During the instructions about goals, realizations from the theory of goal setting should be considered. These show that from goals, a performance-enhancing effect can proceed. Thus, on the one hand, ambitious goals and, on the other hand, specific, preferable quantified goals lead to a higher performance than low set and nonspecific, qualitatively formulated goals as, for example, “do your best” or “work at a moderate pace.” A condition for these positive effects on the performance is, however, the fact that a working person assesses a given or declared goal as realistic. The extent to which the goals affect the performance, additionally, depends on variables like the goal commitment and feedback. The goal commitment expresses how willing employees are to commit themselves to a certain goal or how high the resistance is to give up the goal or to downgrade the emphasis of the goal.
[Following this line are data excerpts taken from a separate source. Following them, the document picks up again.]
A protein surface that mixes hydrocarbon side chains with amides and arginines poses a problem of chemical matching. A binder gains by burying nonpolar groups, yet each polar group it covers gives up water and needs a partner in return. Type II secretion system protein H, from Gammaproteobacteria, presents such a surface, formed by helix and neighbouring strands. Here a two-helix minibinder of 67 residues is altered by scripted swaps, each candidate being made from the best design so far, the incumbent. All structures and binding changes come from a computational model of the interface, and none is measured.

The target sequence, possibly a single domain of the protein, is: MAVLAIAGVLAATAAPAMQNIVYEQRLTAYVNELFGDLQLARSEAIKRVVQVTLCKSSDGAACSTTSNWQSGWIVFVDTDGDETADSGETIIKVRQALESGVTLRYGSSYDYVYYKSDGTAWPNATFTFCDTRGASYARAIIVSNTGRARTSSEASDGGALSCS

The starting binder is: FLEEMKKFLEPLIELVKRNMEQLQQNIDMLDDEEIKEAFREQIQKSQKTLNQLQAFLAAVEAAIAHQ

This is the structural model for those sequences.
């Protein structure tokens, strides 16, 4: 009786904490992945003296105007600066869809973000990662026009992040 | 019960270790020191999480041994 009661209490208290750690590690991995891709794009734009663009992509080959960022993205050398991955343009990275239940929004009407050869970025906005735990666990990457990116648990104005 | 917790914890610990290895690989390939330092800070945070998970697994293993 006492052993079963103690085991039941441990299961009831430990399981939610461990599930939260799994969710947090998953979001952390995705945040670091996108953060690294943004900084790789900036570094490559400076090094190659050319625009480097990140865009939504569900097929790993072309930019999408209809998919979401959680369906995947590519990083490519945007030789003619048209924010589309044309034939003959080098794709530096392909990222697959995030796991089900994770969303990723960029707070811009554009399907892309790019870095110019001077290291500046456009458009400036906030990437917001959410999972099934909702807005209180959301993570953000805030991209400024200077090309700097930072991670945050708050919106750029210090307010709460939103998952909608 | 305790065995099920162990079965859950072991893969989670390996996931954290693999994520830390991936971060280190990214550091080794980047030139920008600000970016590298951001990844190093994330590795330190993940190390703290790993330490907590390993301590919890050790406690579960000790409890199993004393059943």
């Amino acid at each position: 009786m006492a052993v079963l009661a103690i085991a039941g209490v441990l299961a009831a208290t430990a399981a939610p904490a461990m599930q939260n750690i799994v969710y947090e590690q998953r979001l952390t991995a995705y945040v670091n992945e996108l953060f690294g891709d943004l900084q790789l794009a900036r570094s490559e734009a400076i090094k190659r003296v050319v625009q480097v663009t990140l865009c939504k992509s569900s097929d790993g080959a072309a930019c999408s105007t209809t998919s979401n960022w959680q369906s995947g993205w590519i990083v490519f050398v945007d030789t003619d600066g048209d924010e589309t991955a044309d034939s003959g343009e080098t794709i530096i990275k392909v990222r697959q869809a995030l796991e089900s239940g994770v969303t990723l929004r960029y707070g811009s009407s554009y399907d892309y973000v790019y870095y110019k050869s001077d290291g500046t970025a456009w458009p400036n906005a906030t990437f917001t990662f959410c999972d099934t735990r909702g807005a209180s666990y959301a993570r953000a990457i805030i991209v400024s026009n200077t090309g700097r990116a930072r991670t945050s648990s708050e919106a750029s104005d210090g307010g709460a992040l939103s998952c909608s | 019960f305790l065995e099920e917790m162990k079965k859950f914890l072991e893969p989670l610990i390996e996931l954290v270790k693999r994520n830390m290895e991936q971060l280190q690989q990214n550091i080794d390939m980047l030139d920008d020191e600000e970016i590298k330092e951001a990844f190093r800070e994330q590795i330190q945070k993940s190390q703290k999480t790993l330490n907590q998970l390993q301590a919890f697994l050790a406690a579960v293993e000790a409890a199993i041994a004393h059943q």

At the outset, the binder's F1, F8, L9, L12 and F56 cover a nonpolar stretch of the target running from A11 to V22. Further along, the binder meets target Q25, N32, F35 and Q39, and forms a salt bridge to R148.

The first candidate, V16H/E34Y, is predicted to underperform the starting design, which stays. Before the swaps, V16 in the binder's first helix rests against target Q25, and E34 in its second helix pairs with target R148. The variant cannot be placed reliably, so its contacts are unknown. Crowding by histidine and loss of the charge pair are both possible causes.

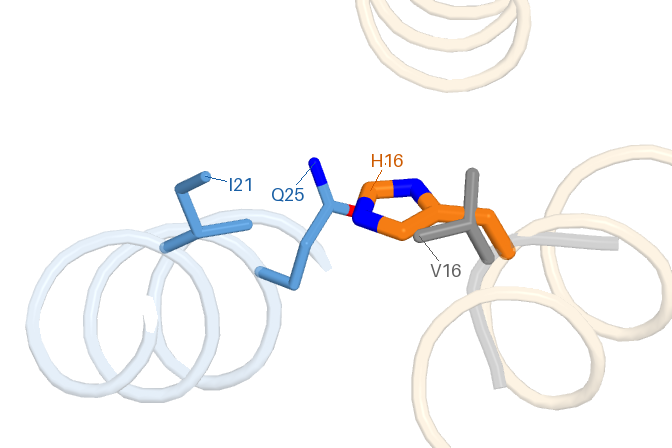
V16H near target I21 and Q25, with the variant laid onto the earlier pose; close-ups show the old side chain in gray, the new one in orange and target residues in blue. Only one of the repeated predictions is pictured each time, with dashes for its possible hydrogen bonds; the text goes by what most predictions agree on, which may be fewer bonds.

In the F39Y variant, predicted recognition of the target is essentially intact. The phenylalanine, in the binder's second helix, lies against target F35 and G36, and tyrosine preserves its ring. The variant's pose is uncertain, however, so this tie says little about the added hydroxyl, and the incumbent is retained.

The higher the goal commitment is, the larger the action intensity and perseverance and, thus, the achievement. A possibility of strengthening the goal commitment and increasing the associated performance exists in setting monetary incentives.

Thus, coworkers pursue goals whose reaching or reaching degree has effects on their payment substantially more consistently than goals, which are not coupled to their payment. Thus, the probability of achieving the objectives rises. Feedbacks, which give information to the employees about the goal reaching degree during the work process positively influence the effects of goal setting on performance.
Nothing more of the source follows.